Along with the Verdi operas presented as part of its regular season since 2003/04, the aim of the Festival Verdi has been to present every one of the composer's operas by the bi-centennial year of 2013. However, while this was not achieved, very few operas remain to be staged (depending upon whether different versions are planned).
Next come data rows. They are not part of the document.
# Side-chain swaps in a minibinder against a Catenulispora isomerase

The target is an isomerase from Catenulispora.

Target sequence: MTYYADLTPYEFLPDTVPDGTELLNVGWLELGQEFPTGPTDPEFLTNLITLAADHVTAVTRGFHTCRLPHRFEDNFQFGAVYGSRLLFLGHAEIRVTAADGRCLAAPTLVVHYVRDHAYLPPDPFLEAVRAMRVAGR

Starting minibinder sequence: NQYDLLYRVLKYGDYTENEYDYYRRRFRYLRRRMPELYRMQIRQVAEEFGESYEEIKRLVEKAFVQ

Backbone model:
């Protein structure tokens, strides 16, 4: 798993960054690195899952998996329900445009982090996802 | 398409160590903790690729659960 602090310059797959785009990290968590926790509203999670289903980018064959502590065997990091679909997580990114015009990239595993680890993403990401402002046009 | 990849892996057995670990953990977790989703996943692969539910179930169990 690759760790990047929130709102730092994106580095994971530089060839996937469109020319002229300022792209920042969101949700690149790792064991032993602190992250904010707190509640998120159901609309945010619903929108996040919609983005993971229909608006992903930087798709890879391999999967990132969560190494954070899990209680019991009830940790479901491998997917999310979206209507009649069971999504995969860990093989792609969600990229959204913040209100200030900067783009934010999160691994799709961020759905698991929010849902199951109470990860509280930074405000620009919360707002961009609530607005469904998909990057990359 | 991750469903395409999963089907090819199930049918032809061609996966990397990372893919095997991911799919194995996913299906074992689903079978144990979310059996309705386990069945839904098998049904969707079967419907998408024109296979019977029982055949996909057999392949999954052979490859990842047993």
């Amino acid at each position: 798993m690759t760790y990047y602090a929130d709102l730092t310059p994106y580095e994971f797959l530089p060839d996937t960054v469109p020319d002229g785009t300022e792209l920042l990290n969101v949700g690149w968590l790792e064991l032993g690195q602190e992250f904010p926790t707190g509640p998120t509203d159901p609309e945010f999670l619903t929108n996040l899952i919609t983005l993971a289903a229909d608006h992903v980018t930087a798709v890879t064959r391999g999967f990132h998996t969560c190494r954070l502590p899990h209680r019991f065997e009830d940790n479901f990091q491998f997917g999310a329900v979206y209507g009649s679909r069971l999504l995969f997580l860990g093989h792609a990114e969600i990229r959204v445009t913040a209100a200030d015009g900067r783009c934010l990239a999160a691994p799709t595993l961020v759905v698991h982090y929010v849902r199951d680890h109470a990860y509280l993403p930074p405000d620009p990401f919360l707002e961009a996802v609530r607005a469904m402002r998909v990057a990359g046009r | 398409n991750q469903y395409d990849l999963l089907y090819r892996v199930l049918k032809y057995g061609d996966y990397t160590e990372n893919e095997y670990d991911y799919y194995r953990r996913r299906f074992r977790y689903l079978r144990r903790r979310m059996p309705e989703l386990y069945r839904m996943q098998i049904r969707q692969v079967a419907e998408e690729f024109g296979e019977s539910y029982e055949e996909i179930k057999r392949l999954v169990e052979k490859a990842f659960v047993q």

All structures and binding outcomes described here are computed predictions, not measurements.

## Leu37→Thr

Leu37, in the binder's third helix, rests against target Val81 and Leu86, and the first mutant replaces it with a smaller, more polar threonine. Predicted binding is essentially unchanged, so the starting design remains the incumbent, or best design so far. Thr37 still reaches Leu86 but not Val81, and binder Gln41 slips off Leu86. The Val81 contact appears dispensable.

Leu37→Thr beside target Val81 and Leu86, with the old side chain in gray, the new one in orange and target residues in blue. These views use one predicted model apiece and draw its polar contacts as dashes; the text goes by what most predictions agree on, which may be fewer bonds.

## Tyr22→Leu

The Festival has included associated discussions, orchestral concerts, and other relevant presentations.

==The Teatro Regio's audience==
Several writers have commented on the particular qualities of certain members of the audience when attending a performance at the Ducale and the Regio: "Parma's operatic public has a reputation as particularly demanding [and] famous for being unforgiving of any singer not in good voice" notes Plantamura, while Lynn goes back to the early days of the old Ducale in 1816 with an account of the way the tenor Alberico Curioni was "whistled and booed, but he would have none of it and shouted obscenities back" until the police were called and arrested him. The inaugural gala of the Teatro Regio on 16 May 1829 "was not a joyous occasion" for the audience, which gave Bellini's Zaira "a frosty reception" due to the fact that he was the second choice and that he had refused to use a libretto written by one of the company's board members.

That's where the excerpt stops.